At the same time, ARMFUL simultaneously transported the core payload and a modified lipid shell to the cytosol and cell membrane, respectively.
This spatial distribution refined the efficiency of two engineering drugs, thereby improving the tumor phagocytic ability of macrophages and their anti-M2 polarization capacity.
This makes this approach unique from all existing sole-target engineered cellular therapeutics aimed at one active site target for remolding.
All macrophages armed with ARMFUL had higher antitumor efficacy. With chimeric antigen receptors cell therapy (CAR), they could have many more biomedical applications and be highly clinically useful.
In the future, ARMFUL could be adapted to accommodate other combinations of cell engineering reagents.
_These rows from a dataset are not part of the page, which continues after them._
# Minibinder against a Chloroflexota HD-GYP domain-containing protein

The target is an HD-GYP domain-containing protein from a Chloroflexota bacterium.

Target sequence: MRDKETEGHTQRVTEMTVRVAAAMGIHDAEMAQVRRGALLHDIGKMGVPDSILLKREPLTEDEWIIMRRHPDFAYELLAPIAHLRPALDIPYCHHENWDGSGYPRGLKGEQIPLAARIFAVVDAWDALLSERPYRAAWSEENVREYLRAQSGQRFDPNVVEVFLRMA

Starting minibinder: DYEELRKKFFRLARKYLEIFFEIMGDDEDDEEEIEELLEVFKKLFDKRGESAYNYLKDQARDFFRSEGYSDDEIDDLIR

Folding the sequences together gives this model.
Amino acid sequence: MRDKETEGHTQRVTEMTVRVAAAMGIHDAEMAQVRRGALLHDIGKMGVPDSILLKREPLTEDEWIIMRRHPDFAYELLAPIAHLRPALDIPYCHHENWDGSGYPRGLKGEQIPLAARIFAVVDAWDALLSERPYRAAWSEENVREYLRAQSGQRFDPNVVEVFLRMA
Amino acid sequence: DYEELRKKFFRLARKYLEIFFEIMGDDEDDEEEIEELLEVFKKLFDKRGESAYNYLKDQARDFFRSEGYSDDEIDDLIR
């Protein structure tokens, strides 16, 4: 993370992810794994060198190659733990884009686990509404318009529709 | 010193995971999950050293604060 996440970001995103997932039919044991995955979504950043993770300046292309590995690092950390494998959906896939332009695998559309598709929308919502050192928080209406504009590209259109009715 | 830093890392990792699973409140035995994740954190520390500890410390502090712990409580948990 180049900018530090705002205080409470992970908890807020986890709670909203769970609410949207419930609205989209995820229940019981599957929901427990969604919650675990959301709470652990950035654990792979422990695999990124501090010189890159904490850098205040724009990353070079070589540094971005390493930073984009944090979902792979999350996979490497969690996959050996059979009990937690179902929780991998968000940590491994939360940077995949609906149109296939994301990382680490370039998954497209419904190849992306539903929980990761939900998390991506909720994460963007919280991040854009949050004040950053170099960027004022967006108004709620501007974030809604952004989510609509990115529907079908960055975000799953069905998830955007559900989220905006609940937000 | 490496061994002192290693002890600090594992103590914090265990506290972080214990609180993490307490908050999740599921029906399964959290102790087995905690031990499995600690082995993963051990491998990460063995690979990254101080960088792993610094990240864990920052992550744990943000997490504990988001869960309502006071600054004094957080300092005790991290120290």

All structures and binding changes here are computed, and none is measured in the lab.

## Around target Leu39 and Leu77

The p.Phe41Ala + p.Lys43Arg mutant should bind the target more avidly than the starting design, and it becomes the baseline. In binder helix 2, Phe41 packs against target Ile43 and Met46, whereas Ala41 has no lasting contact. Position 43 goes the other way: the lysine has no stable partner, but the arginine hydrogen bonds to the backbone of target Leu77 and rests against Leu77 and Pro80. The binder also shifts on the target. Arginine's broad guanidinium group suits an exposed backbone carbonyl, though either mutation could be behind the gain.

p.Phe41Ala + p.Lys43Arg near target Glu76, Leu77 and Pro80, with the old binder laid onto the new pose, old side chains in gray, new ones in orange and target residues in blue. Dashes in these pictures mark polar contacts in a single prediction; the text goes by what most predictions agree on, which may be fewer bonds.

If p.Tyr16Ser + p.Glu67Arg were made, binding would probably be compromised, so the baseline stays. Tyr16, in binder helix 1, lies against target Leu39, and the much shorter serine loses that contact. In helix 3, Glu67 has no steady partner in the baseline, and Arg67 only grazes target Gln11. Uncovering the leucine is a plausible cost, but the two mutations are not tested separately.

It would facilitate the development of different types of adaptive effector cells with diverse functionalities, which might turn ARMFUL into a universal platform to personalize cell behaviors/functions for the improved antitumor effect of ACTs.
Likewise, ARMFUL could help remold a larger set of immune effector cells used in ACT, e.g., NK and stem cells. In other words, it is a versatile toolbox for designing personalized and effective cell-based immunotherapies for cancer treatment.